* **Your assignment**: Filter the entries for the word "against". Copy each line that has it.

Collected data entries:
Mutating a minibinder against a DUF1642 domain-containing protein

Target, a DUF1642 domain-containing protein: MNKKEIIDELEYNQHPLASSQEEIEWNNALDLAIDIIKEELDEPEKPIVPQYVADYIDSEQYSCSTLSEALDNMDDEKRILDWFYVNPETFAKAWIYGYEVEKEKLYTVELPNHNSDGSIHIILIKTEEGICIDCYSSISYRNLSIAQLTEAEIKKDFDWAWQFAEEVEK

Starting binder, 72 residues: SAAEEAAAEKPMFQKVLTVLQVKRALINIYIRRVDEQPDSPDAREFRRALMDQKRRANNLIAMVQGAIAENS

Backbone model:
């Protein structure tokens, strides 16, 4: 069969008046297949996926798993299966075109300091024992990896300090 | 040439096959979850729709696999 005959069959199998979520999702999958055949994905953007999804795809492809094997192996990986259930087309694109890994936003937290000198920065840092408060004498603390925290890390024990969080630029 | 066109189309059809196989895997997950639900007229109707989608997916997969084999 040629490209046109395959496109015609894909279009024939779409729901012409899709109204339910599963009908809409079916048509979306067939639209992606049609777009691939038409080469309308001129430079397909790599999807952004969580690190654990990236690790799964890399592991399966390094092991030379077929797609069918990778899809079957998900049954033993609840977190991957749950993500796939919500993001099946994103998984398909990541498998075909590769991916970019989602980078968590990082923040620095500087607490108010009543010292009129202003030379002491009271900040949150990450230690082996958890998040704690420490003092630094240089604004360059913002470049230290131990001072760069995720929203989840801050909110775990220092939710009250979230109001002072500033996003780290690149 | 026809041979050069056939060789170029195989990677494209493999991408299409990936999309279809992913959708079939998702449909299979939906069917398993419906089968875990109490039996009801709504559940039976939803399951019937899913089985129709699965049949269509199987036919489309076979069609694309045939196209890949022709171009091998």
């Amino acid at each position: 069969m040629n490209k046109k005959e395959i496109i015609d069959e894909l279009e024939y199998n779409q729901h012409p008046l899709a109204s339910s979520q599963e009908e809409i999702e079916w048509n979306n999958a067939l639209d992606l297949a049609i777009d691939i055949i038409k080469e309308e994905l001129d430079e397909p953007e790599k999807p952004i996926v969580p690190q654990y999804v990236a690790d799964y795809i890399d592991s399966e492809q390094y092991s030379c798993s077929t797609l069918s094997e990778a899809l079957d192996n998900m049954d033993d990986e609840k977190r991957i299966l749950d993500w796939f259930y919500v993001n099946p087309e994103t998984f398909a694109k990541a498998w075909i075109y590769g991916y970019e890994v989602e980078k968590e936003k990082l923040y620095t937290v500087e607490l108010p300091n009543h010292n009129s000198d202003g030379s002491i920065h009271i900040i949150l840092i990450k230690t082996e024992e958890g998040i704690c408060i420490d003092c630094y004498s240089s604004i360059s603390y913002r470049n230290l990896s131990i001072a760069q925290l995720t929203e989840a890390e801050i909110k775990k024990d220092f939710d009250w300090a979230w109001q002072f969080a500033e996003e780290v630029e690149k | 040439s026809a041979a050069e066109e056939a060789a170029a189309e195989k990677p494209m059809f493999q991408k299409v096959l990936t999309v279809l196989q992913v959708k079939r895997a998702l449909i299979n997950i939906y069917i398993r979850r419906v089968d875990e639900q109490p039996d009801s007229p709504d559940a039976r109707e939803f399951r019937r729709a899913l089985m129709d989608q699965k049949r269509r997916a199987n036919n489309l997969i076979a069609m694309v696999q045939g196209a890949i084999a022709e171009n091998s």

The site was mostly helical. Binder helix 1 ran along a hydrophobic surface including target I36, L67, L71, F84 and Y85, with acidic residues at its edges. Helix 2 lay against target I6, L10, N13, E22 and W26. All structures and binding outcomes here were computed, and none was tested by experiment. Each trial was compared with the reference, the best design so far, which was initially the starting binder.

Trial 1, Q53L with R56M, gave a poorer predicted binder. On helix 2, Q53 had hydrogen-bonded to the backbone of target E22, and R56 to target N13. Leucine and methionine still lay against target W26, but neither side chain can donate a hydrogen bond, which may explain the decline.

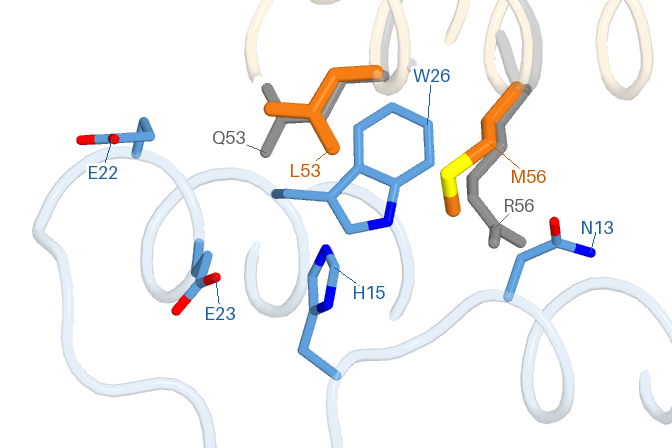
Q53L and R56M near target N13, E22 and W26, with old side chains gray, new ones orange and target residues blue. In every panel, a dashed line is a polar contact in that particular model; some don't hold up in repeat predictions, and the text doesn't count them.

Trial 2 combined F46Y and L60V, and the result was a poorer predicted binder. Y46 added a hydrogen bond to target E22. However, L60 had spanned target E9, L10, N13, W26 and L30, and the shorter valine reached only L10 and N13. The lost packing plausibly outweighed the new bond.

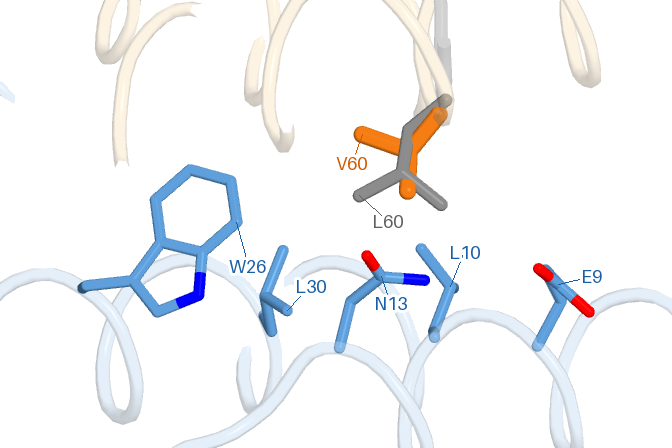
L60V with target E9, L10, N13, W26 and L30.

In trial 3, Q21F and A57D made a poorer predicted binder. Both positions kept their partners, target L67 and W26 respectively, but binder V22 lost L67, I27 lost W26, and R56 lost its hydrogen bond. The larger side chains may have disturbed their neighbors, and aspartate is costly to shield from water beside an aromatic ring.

* **Solved exercise**:
Mutating a minibinder against a DUF1642 domain-containing protein
The site was mostly helical. Binder helix 1 ran along a hydrophobic surface including target I36, L67, L71, F84 and Y85, with acidic residues at its edges. Helix 2 lay against target I6, L10, N13, E22 and W26. All structures and binding outcomes here were computed, and none was tested by experiment. Each trial was compared with the reference, the best design so far, which was initially the starting binder.
Trial 1, Q53L with R56M, gave a poorer predicted binder. On helix 2, Q53 had hydrogen-bonded to the backbone of target E22, and R56 to target N13. Leucine and methionine still lay against target W26, but neither side chain can donate a hydrogen bond, which may explain the decline.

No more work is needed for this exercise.